:: Problem to solve ::
Return, word for word, only the lines of the data below that lie between the line with "I21F with target M1." and the line with "Trial 5 tests", those two lines included.
[Task material Boundary: Start]
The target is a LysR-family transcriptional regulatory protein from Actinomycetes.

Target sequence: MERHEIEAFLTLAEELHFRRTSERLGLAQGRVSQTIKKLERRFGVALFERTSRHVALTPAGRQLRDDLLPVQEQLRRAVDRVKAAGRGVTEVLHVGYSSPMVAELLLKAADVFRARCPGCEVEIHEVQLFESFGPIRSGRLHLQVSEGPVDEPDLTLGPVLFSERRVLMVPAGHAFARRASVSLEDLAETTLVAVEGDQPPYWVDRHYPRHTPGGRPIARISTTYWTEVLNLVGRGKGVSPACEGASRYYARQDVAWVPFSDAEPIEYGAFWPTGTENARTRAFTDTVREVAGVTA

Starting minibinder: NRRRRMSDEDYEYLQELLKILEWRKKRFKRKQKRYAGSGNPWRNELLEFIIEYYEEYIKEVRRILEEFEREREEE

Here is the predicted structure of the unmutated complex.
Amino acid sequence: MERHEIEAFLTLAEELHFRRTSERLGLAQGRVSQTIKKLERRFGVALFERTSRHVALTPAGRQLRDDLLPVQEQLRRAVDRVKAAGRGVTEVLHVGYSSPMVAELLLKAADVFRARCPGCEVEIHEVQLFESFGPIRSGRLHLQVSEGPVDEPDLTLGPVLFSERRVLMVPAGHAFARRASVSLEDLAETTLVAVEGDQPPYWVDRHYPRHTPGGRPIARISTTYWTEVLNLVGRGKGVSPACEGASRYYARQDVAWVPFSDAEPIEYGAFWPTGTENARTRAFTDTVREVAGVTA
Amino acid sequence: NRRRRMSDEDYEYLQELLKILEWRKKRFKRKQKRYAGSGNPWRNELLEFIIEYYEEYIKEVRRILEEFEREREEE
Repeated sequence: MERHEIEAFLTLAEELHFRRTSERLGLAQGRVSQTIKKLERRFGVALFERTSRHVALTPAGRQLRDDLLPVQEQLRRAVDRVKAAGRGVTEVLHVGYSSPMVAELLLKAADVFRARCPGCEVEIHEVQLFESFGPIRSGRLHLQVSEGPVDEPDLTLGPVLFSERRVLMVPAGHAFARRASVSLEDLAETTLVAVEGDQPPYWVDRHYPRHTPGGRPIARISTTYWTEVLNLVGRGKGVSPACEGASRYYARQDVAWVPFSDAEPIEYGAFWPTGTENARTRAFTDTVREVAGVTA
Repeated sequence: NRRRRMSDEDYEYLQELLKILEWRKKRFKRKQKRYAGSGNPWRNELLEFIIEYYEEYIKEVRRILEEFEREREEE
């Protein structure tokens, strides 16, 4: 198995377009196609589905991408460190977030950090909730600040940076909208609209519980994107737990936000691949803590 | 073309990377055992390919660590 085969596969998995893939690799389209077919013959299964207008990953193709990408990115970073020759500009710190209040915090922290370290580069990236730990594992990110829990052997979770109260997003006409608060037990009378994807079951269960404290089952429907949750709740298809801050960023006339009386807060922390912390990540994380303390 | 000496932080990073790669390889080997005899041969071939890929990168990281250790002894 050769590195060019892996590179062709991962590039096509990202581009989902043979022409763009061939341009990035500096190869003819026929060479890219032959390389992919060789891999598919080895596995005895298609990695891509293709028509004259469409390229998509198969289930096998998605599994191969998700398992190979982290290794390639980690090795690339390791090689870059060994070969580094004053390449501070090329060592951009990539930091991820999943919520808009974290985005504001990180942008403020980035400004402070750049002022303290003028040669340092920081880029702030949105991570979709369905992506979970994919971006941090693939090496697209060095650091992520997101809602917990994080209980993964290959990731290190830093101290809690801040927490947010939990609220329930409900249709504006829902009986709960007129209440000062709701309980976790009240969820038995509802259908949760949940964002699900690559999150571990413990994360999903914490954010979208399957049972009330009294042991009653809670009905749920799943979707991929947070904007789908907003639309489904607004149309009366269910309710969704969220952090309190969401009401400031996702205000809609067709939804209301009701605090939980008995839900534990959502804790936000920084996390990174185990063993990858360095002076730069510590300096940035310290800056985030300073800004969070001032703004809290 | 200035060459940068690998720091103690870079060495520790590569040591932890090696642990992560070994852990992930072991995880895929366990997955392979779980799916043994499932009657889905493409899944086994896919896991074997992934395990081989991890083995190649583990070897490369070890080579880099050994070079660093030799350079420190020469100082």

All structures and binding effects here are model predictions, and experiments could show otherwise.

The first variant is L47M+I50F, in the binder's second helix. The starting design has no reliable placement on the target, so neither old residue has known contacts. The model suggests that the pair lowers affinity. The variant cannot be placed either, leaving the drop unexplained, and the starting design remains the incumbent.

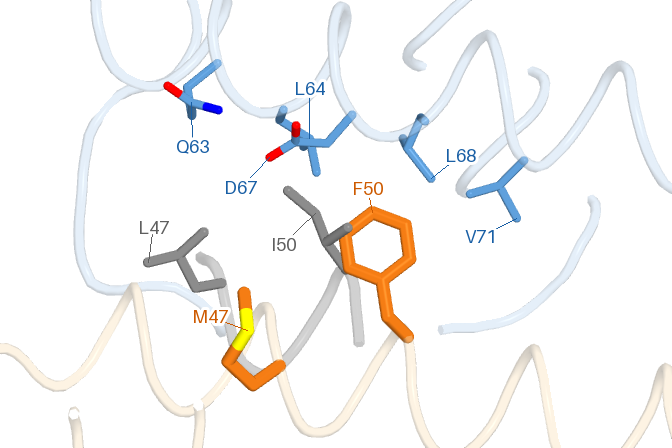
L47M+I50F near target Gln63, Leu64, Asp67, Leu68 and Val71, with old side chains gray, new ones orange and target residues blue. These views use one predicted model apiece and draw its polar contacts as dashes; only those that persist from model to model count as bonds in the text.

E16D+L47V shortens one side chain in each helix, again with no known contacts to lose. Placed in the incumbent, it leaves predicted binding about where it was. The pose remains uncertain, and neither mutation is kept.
[Task material Boundary: End]
[Task material Boundary: Start]
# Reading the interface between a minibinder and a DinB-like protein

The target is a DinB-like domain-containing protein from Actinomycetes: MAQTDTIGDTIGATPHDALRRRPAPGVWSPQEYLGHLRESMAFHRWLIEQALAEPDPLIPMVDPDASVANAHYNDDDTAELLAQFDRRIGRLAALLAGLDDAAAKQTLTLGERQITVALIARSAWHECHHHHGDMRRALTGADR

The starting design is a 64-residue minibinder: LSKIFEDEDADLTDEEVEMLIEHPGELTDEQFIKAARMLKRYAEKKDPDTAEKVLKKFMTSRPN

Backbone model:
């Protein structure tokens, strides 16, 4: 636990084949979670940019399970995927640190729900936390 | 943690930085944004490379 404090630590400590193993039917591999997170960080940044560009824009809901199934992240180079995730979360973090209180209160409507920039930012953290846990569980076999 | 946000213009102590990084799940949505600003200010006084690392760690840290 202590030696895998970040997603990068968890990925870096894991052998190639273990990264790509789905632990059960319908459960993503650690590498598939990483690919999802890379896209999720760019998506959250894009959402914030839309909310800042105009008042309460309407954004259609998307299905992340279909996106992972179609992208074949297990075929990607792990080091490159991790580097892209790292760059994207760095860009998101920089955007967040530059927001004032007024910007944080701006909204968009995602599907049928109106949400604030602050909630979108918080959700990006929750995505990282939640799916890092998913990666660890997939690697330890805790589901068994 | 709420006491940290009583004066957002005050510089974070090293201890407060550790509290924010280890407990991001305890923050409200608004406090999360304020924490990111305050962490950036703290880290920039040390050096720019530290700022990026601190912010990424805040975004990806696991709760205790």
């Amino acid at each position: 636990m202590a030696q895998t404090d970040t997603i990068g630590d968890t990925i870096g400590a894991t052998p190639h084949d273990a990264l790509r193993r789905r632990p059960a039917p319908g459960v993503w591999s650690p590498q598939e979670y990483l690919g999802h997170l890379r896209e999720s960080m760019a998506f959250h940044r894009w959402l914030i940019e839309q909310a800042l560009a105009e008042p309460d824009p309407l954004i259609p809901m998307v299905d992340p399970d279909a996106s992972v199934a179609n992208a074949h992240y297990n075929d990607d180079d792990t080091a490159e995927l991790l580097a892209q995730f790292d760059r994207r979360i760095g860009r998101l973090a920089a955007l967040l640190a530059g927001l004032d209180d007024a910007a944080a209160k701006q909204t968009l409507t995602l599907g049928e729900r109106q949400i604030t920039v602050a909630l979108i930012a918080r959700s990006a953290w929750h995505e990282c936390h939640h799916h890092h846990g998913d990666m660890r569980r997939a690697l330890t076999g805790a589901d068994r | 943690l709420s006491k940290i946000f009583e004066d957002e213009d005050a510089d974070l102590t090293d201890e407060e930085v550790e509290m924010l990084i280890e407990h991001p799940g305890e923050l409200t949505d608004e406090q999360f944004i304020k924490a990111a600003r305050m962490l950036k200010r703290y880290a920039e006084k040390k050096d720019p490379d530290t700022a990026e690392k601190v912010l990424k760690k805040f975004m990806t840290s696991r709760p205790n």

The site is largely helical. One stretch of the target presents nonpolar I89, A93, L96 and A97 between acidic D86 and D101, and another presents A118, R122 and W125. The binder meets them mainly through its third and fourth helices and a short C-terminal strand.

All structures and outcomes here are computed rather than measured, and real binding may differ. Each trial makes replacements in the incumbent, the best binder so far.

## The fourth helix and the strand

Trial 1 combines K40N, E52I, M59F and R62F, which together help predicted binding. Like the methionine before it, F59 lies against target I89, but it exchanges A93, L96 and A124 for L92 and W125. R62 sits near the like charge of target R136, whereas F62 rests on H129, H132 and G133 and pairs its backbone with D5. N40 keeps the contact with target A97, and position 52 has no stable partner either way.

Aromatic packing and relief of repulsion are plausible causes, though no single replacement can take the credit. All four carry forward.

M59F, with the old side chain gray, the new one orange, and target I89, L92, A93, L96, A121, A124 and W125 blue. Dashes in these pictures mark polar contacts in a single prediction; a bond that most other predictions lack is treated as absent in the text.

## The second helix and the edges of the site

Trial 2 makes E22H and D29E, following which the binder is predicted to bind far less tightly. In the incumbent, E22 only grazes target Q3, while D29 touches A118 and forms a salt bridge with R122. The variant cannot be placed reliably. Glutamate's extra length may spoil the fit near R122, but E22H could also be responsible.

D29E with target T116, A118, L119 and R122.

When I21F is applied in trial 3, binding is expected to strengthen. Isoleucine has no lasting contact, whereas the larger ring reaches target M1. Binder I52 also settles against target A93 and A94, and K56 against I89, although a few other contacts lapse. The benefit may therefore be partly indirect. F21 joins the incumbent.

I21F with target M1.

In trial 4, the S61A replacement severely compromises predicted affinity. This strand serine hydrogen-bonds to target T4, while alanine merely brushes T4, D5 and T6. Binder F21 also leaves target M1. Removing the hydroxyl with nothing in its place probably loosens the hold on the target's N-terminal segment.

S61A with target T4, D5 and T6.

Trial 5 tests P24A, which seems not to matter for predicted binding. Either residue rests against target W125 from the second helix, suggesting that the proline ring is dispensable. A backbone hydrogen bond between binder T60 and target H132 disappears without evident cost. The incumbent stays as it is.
[Task material Boundary: End]
:: Answer to this problem ::
I21F with target M1.

In trial 4, the S61A replacement severely compromises predicted affinity. This strand serine hydrogen-bonds to target T4, while alanine merely brushes T4, D5 and T6. Binder F21 also leaves target M1. Removing the hydroxyl with nothing in its place probably loosens the hold on the target's N-terminal segment.

S61A with target T4, D5 and T6.

Trial 5 tests P24A, which seems not to matter for predicted binding. Either residue rests against target W125 from the second helix, suggesting that the proline ring is dispensable. A backbone hydrogen bond between binder T60 and target H132 disappears without evident cost. The incumbent stays as it is.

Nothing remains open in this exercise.